— WORK ORDER —
Copy the records below exactly, starting at the line that contains "## The heavy-chain" and ending at the line that contains "Design 2 combines"; leave out any pictures.

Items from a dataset
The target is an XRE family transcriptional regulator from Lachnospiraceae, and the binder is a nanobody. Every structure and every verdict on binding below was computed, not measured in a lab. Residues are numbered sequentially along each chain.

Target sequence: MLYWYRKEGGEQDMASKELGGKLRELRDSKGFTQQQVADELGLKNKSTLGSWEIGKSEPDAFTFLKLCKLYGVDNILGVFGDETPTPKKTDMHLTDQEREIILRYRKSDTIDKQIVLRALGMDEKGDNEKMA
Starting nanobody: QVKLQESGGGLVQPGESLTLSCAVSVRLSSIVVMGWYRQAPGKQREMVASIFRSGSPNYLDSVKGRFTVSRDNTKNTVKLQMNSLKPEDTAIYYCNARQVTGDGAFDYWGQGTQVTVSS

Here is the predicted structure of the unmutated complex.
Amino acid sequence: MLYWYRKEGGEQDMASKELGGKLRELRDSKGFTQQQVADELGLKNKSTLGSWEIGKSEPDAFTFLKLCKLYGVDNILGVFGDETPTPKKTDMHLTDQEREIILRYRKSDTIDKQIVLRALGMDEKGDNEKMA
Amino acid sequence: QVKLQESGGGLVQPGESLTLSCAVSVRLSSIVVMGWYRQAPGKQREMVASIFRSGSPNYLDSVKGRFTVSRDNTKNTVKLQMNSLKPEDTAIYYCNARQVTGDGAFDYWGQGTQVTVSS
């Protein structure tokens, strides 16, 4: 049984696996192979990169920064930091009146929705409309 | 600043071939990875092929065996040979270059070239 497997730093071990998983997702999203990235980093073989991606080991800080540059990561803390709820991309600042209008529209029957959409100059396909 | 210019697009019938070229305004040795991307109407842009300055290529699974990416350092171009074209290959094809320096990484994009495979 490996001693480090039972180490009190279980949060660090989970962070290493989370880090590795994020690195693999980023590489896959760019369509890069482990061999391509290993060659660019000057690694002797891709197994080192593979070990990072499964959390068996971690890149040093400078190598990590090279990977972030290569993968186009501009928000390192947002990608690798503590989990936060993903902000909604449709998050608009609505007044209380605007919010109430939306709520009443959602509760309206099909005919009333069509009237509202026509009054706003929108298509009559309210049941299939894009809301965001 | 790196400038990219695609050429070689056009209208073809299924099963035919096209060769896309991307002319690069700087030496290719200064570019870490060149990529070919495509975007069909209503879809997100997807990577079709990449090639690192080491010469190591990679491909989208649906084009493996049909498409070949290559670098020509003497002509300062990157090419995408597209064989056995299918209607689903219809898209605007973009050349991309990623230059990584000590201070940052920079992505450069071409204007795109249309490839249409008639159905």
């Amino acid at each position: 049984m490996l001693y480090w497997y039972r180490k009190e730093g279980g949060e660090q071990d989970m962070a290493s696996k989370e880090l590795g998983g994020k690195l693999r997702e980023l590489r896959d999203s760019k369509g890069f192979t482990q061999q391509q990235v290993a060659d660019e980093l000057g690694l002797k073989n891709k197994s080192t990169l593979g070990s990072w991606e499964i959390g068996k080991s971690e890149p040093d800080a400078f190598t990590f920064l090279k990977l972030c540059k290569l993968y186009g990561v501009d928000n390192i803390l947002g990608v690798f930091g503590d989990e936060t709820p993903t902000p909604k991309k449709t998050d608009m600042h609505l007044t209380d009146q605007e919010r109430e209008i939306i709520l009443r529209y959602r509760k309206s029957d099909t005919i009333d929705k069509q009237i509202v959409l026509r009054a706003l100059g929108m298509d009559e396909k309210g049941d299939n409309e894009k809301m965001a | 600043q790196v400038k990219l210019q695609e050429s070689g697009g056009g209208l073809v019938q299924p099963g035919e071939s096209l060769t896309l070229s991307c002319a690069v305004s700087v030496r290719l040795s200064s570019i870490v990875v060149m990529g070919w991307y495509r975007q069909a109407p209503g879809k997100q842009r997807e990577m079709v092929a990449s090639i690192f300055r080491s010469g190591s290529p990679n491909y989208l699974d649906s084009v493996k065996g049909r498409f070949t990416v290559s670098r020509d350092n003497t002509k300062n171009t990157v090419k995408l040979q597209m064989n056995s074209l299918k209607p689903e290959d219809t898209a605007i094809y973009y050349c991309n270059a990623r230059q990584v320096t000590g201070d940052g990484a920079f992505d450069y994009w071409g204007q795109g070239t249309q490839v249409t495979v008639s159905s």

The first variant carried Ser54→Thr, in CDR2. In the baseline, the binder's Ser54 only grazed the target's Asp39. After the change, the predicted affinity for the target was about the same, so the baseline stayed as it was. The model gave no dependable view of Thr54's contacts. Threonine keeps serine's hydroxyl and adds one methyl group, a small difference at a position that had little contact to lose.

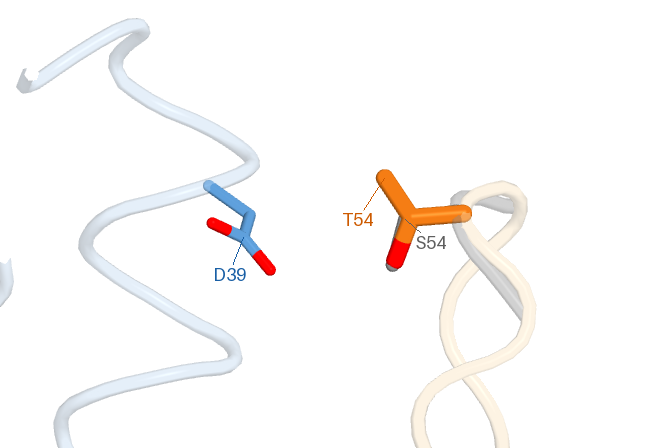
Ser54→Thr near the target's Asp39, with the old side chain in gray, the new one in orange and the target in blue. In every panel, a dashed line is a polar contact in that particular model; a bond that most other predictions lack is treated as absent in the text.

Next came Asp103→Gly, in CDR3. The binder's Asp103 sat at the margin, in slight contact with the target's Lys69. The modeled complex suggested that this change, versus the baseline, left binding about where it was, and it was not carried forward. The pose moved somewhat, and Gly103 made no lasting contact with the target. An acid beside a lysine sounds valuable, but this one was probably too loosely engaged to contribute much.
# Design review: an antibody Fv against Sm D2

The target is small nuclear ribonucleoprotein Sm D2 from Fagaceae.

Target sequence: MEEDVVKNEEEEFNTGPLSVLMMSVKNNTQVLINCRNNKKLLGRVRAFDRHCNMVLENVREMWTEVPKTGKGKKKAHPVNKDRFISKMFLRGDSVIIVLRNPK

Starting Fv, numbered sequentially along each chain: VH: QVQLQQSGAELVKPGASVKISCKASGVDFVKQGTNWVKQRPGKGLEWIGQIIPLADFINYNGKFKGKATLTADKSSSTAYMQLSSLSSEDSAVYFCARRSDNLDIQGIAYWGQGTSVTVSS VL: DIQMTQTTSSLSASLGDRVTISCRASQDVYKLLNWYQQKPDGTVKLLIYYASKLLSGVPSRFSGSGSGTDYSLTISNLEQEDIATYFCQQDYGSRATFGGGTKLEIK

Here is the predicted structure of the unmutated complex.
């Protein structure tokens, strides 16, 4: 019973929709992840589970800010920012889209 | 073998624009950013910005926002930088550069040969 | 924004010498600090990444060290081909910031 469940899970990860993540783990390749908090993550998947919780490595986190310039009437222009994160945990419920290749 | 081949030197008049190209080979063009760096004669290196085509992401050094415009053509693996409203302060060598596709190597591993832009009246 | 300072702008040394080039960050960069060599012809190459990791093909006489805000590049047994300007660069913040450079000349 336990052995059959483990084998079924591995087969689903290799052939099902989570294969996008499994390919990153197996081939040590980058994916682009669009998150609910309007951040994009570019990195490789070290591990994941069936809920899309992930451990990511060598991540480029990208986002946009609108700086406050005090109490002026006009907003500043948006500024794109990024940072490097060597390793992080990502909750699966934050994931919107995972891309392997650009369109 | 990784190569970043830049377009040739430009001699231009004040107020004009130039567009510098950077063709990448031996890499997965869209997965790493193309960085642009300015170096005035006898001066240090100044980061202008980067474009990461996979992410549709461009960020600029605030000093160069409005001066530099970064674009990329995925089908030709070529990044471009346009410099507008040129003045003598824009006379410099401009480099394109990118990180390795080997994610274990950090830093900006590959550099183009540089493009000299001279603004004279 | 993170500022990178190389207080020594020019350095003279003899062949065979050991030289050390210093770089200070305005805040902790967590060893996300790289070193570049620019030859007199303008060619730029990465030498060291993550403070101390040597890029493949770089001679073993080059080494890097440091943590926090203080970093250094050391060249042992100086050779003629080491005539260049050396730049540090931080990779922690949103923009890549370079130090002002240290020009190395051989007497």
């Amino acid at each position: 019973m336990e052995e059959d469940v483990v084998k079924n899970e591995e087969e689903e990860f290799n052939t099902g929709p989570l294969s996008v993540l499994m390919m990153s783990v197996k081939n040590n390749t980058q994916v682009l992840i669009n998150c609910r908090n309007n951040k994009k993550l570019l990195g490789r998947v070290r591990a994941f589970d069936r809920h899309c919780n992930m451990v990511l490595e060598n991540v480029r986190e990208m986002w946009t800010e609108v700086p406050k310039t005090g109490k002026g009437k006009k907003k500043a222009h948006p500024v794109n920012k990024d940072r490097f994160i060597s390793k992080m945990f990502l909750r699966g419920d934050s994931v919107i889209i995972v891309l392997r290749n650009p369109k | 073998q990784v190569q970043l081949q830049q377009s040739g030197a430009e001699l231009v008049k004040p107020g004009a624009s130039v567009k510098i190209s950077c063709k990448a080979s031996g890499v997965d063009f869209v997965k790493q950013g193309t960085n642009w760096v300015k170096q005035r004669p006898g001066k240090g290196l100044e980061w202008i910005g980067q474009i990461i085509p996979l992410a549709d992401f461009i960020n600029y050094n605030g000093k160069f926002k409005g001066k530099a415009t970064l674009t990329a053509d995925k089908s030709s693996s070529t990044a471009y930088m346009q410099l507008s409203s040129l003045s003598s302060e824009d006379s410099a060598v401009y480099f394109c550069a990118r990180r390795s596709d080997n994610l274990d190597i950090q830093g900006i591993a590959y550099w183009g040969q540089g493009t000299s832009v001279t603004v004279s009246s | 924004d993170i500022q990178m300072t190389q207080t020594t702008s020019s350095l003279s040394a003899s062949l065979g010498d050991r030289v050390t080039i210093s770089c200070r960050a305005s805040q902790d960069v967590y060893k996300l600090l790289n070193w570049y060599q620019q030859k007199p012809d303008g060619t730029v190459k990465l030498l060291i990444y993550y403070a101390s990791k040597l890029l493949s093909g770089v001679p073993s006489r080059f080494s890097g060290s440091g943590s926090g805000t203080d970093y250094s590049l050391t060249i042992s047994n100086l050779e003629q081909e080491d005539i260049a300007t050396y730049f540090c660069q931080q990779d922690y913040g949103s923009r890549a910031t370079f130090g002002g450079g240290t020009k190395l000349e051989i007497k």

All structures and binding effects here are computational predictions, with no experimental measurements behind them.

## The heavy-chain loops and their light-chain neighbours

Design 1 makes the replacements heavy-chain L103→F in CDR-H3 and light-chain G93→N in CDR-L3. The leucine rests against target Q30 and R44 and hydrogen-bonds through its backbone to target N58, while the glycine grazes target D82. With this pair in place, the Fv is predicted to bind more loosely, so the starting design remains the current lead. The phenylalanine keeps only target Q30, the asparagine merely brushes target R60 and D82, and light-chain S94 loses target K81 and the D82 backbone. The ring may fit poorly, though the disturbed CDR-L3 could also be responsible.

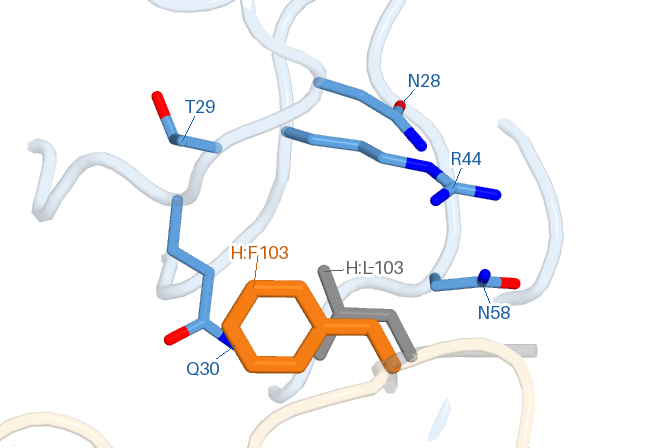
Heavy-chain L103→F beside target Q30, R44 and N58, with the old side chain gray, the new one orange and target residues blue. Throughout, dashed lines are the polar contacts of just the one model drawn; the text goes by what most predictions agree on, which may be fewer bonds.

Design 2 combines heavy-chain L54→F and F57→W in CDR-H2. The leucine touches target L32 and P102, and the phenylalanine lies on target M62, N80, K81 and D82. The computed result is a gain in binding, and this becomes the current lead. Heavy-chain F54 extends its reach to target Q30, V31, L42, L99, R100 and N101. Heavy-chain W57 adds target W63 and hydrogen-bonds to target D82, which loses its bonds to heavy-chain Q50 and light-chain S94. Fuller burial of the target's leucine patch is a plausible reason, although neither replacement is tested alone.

...

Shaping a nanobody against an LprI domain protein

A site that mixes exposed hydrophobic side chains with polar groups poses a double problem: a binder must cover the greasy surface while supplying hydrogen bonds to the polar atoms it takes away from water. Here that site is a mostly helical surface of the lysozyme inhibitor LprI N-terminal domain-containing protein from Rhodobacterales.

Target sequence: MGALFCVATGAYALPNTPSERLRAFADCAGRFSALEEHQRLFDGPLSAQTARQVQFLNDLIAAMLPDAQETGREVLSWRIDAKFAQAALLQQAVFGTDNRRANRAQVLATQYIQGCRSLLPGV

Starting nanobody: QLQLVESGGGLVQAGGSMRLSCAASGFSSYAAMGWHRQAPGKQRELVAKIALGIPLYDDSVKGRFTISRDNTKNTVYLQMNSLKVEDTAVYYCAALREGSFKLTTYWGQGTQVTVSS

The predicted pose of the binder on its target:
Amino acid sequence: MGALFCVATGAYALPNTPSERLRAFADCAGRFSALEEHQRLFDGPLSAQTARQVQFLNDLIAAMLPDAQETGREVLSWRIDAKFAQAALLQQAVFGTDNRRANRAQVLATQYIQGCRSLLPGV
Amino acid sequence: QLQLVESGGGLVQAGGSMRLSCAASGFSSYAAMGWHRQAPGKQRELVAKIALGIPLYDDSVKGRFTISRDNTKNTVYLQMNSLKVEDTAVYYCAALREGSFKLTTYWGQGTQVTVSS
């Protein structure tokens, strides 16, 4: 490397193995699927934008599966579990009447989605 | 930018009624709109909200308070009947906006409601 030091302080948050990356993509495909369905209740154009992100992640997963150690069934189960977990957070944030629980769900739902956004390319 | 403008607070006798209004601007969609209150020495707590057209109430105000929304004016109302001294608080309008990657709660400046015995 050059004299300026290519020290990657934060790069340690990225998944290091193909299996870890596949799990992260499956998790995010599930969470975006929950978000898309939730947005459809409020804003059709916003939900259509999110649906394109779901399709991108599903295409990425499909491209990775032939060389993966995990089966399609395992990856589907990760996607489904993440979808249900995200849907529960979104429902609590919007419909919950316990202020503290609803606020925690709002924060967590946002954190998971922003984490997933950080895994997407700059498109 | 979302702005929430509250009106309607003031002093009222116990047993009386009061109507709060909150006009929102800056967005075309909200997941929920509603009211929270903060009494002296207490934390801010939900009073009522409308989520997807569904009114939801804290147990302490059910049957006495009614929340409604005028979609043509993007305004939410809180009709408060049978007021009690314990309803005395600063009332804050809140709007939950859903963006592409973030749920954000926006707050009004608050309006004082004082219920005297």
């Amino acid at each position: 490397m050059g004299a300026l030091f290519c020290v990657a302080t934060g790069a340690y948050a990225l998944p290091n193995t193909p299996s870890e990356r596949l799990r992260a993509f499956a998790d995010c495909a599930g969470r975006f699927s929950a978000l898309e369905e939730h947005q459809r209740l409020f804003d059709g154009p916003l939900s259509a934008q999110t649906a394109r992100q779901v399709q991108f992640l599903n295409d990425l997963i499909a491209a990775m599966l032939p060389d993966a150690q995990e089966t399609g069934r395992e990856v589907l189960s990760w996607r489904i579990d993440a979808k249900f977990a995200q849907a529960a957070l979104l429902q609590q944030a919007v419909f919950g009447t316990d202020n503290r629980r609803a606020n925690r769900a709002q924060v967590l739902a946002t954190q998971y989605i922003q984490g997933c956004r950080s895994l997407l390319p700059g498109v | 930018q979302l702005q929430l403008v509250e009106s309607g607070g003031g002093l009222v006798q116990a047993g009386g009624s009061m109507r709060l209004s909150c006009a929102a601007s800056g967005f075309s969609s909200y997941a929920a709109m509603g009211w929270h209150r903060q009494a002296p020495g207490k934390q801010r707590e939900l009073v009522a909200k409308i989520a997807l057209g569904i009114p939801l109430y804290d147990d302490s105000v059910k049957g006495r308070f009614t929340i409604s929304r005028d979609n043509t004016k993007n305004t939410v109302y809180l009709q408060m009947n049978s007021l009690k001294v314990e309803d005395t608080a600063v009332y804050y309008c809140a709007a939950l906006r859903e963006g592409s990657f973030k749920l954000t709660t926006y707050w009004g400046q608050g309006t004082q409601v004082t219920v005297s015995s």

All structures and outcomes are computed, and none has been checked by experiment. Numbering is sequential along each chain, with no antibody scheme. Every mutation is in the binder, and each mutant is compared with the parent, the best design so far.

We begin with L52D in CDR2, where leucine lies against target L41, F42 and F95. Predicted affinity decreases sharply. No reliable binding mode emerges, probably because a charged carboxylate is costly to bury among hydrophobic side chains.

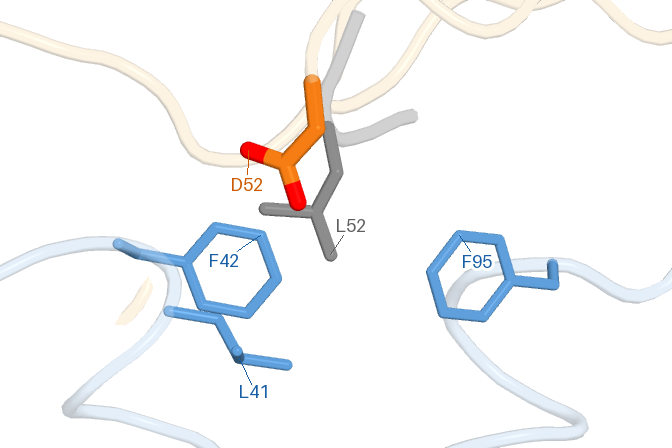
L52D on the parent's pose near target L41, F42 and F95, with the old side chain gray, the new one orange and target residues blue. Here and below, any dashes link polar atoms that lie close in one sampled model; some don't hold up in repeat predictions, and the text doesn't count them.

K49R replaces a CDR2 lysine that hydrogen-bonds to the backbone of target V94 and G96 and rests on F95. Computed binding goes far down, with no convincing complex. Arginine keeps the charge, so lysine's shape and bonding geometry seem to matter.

...

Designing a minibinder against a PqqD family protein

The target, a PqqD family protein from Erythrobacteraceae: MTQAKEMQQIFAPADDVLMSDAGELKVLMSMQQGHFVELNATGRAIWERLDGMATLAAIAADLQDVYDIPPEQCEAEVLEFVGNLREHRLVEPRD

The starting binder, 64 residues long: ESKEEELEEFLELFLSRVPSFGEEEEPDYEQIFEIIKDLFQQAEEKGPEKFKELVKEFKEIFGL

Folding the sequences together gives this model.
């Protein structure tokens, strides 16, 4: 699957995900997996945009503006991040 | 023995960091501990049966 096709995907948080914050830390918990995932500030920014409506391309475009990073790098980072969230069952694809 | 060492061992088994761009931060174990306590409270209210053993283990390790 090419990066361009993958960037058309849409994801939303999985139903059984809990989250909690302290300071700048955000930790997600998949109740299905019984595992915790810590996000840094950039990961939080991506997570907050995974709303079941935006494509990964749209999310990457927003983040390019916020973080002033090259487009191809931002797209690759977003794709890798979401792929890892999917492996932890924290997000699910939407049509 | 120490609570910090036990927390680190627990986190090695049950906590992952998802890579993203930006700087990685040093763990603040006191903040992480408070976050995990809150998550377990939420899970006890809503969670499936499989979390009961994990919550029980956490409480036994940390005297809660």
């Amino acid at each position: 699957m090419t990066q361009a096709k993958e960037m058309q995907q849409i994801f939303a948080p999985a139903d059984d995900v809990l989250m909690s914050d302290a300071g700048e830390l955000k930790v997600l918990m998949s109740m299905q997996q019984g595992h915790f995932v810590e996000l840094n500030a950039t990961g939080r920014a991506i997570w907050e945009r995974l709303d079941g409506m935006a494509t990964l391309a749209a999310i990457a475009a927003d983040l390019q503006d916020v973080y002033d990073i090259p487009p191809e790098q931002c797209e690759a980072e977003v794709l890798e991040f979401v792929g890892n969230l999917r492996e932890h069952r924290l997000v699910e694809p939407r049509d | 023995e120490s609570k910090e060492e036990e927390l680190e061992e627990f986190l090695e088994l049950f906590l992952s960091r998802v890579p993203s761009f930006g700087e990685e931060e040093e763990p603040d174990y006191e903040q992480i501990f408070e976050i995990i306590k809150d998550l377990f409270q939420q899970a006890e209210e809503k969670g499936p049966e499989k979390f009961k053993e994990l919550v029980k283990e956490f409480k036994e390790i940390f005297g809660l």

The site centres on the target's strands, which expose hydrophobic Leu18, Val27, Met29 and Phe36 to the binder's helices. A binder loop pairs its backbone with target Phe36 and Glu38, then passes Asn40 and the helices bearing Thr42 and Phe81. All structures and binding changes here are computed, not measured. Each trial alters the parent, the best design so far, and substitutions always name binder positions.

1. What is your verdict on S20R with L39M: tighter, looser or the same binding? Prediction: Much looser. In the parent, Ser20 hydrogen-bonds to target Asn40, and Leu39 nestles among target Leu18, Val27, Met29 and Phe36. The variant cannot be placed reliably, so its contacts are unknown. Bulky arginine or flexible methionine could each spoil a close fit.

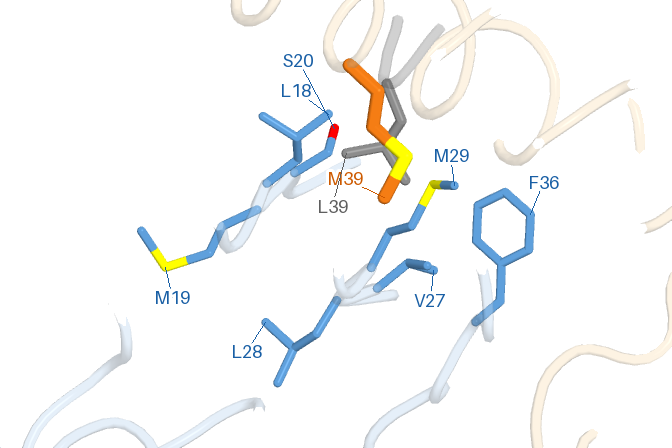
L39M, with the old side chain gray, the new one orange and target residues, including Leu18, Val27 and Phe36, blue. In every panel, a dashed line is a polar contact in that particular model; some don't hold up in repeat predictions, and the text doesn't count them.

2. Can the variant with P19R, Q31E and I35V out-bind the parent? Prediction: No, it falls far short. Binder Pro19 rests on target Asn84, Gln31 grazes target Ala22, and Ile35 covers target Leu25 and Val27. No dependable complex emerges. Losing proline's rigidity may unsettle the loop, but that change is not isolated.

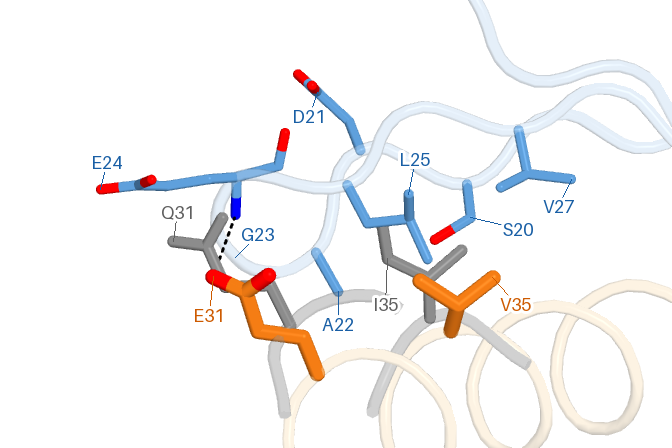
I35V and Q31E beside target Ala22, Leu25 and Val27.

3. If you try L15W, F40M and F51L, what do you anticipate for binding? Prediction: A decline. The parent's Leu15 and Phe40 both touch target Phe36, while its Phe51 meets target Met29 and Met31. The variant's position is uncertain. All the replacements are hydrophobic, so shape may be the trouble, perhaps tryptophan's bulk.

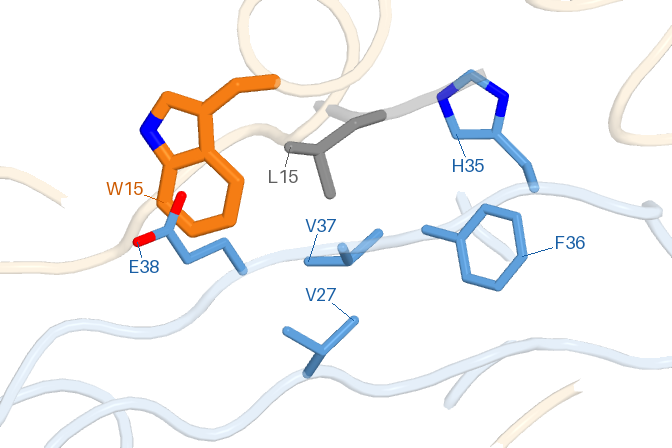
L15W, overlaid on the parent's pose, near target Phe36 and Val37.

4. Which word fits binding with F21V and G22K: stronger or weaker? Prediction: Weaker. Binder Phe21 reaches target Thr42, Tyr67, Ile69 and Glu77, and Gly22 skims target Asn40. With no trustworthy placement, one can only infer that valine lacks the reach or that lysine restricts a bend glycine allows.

— FINAL ANSWER —
## The heavy-chain loops and their light-chain neighbours

Design 1 makes the replacements heavy-chain L103→F in CDR-H3 and light-chain G93→N in CDR-L3. The leucine rests against target Q30 and R44 and hydrogen-bonds through its backbone to target N58, while the glycine grazes target D82. With this pair in place, the Fv is predicted to bind more loosely, so the starting design remains the current lead. The phenylalanine keeps only target Q30, the asparagine merely brushes target R60 and D82, and light-chain S94 loses target K81 and the D82 backbone. The ring may fit poorly, though the disturbed CDR-L3 could also be responsible.

Heavy-chain L103→F beside target Q30, R44 and N58, with the old side chain gray, the new one orange and target residues blue. Throughout, dashed lines are the polar contacts of just the one model drawn; the text goes by what most predictions agree on, which may be fewer bonds.

Design 2 combines heavy-chain L54→F and F57→W in CDR-H2. The leucine touches target L32 and P102, and the phenylalanine lies on target M62, N80, K81 and D82. The computed result is a gain in binding, and this becomes the current lead. Heavy-chain F54 extends its reach to target Q30, V31, L42, L99, R100 and N101. Heavy-chain W57 adds target W63 and hydrogen-bonds to target D82, which loses its bonds to heavy-chain Q50 and light-chain S94. Fuller burial of the target's leucine patch is a plausible reason, although neither replacement is tested alone.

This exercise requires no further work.